The second bell rang. When it stopped, the sound of it kept bouncing around the empty hallway.
And Finn suddenly realized she didn’t. She was just sad that high school was never going to be that for her. Even if she could get past the cloud of doom everyone saw floating over her, how could she focus on the sewing club (was there a sewing club and would they let her in even if she didn’t know how to sew?) when she needed to save her brother?

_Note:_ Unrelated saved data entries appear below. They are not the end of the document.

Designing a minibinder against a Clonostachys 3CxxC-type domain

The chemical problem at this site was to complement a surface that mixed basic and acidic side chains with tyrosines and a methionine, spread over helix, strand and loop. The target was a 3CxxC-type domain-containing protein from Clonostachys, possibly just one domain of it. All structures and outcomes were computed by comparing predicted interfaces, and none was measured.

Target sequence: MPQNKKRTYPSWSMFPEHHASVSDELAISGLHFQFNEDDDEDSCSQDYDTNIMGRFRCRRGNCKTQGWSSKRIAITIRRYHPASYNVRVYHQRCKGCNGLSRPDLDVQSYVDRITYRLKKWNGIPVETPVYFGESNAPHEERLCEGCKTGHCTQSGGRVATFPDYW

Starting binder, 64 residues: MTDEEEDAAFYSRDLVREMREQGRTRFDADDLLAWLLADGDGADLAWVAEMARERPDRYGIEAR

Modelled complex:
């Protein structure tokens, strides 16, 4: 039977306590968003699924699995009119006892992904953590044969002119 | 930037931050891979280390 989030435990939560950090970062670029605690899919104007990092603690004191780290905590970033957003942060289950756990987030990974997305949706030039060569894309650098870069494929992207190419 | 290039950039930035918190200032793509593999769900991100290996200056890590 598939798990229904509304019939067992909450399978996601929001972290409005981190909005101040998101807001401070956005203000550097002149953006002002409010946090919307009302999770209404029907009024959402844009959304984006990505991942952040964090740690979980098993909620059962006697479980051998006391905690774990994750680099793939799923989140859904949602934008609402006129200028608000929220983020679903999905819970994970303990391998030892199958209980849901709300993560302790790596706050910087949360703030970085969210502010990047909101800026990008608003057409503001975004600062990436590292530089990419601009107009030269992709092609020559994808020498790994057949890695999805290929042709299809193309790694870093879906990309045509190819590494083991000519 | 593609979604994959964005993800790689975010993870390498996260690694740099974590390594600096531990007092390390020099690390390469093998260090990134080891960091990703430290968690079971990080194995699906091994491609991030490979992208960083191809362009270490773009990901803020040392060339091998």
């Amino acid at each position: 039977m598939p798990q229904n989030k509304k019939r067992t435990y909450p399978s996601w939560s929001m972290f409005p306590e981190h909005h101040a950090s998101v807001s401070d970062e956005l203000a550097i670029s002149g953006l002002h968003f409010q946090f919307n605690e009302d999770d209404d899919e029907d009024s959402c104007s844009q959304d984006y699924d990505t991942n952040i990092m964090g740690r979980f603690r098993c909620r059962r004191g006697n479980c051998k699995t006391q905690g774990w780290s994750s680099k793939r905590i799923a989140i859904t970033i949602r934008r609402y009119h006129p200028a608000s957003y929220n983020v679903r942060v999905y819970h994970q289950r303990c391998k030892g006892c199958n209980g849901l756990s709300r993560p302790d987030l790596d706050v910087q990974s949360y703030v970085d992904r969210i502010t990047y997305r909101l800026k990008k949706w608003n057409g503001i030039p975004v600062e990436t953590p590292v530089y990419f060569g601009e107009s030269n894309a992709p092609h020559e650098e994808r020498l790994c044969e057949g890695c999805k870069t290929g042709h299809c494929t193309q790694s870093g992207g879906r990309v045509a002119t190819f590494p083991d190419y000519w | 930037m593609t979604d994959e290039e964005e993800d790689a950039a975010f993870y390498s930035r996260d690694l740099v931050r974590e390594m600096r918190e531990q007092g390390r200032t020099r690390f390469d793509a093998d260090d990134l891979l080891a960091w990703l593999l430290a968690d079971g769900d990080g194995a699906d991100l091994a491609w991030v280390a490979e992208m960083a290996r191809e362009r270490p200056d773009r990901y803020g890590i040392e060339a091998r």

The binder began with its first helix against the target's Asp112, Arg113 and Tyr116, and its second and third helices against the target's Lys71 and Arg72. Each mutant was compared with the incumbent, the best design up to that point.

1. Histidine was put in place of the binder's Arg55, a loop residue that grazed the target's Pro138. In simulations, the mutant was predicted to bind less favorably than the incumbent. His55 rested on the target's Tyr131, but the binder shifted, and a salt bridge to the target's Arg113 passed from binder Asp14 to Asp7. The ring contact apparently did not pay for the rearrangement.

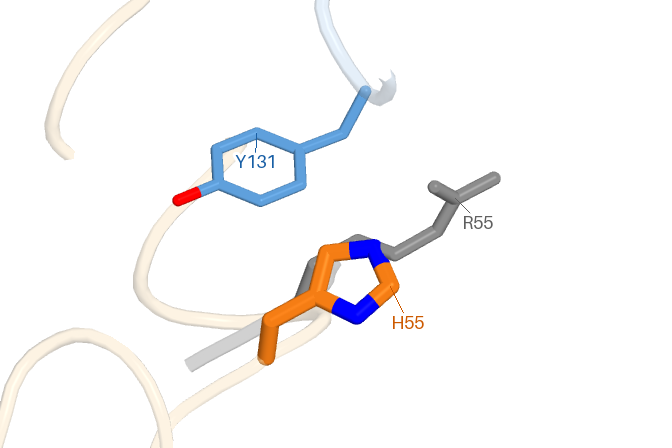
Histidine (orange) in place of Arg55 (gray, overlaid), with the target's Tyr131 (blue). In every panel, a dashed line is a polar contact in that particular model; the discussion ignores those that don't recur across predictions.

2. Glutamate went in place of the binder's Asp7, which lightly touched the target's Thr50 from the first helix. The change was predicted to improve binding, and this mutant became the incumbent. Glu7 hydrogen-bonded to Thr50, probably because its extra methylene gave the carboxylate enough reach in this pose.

She followed Marcus into the lab. She hoped he and Deborah were happy. And she hoped that someday she’d be happy like that, too.
ELEVEN
Finn forced herself to finish Fahrenheit 451. It was a great book, full of worthy thoughts and sympathetic, if flawed, characters. But she was happy to be done with it so she could write her paper. Mrs. Jepsen, her English teacher, felt bad about Noah. Finn knew that because she’d said it about a hundred times. She’d probably give Finn a pretty good grade even if she wrote a shitty paper, which was almost certain since her goal was writing fast, not making sense.
On the wa
lk home from school, she and Jed had decided that he would focus on Noah’s journal; she would focus on Sydney Norwich’s memoir. Since she’d already read it, they thought it an efficient use of resources, but they were both also fairly certain he’d get bored in the middle.
Finn finished her paper in about an hour (she’d titled it “The Liberation of Censorship,” hoping it sounded smart, even though Finn wasn’t sure that the paper itself supported the provocative title), and then turned to the Internet. She’d already searched for Sydney when she first read his book. There had been a lot of Sydney Norwiches in the world, but none of them were the one she was looking for. She didn’t think she’d have any better luck today, so instead she started researching Somersetshire, Sydney’s home.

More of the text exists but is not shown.